I had a couple of adventures as a boy scout trying to climb San Gorgonio, which at 11,499 feet, is pretty tall if you're coming from near sea level in Redondo Beach, where I was living at the time. Unfortunately, both of them involved cramps and nausea, so I never actually made it to the top. The guys that did said it was pretty rugged. I'm just as glad I stopped at Dollar Lake.

That's one of the things I love about Southern California, though: you can surf in the ocean in the morning and two or three hours later ski at 8,000 feet or climb to 11,000 feet or more. Not that I ever surfed or skied, but you could if you wanted to. Regardless, that's a dramatic elevation change, equal to or greater than the one from Colorado Springs to the top of Pike's Peak.

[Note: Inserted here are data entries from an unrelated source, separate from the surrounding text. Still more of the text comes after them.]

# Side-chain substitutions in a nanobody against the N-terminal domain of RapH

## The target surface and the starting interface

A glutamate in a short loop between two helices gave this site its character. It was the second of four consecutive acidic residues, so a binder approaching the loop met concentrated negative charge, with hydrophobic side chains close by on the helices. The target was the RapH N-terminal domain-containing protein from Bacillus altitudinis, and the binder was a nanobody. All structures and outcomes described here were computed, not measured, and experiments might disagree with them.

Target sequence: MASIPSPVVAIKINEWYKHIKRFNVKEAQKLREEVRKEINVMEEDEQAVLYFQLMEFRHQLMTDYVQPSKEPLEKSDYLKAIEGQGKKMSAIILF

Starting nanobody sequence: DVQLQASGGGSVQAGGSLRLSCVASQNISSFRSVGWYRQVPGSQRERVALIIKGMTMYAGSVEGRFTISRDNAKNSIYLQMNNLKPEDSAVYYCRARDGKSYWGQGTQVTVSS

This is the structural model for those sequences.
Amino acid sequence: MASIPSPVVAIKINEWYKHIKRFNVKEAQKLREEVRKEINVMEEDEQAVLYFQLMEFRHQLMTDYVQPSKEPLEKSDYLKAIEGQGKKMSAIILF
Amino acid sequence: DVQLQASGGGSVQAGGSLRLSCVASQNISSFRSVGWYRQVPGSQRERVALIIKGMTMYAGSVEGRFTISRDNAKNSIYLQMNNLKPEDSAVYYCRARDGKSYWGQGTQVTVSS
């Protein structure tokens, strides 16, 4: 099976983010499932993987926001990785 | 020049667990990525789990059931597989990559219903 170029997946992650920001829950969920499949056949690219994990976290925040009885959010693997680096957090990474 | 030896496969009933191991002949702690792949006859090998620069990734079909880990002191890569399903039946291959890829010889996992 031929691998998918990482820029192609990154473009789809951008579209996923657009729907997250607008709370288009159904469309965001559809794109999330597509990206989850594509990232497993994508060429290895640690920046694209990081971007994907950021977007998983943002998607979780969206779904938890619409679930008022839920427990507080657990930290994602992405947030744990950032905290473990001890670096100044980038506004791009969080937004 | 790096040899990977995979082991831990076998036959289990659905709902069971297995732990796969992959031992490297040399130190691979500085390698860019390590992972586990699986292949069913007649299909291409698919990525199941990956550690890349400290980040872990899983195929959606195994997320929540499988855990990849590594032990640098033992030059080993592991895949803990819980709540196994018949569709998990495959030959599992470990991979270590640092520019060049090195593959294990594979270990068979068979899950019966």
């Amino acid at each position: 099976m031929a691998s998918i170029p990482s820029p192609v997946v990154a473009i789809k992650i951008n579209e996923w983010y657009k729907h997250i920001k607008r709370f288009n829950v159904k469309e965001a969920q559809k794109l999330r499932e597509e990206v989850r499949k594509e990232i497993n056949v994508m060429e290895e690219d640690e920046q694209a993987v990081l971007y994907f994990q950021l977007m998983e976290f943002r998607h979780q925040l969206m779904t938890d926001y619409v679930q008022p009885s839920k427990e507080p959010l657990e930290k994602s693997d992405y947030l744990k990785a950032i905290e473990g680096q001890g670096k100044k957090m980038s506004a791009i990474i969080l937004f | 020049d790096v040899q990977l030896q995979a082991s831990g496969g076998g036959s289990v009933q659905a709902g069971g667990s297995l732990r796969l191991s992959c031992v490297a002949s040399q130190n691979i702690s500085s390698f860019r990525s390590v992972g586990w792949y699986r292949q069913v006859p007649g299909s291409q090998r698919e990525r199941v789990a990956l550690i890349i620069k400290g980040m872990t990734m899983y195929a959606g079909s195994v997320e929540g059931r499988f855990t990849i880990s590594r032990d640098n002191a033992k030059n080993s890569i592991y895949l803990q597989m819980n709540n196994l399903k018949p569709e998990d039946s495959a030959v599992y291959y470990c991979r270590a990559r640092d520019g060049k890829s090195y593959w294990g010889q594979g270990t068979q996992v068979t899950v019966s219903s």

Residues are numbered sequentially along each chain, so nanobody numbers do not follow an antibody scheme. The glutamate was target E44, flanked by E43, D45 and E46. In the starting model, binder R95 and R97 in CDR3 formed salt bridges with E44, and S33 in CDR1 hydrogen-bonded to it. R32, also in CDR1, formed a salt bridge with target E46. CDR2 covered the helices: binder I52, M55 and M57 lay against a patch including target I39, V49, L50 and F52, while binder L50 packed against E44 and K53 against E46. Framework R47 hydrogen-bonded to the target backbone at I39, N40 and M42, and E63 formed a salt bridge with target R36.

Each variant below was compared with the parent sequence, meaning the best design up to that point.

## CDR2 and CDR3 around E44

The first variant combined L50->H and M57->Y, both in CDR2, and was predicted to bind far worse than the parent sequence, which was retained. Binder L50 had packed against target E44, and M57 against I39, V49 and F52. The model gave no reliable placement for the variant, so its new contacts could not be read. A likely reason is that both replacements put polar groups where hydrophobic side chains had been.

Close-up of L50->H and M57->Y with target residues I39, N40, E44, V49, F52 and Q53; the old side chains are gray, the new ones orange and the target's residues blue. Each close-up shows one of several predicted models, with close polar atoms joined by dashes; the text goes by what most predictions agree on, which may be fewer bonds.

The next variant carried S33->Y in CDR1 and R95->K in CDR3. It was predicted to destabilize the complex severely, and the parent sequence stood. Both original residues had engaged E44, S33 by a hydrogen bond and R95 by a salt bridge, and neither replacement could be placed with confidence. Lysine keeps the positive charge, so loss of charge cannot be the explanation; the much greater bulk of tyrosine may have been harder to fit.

Of course, you're starting at about 6,500 feet at Colorado Springs, so that would make breathing at the top of Pike's Peak - at 14,115 feet - a bit interesting for us sea-level dwellers. Still, the elevation differential is greater here than in Colorado.

One of these days we'll have to go up to the top of Pike's Peak on the cog rail from Manitou Springs. It looks like fun.

Saturday, May 8, 2010

DC-10 Fire-Bomber - The Big Stick

Wild fires are a fact of life in Southern California. With the expansion of homes and housing tracts into the hills and mountain areas around Los Angeles the threat to life and property is a seasonal worry.

One of the tools in the firefighter's arsenal is the aerial water tanker. For many years they were surplus World War II aircraft. Then it was 1950s and 1960s aircraft. Lately it has included specially built aircraft supplemented by modified helicopters.

The most intriguing recent development was the conversion of commercial jumbo jets to the fire fighting role. This is one of them, the Douglas DC-10 tri-jet. It is big, it is impressive and it can carry a heck of a lot of water. Plus it can make multiple drops in one mission before landing to refill its tanks.

The DC-10 made an appearance at this year's March ARB open house on May 1. The day was spectacularly clear and the sun angle was gorgeous. Watching a DC-10 that low and dropping that much water was simply awesome.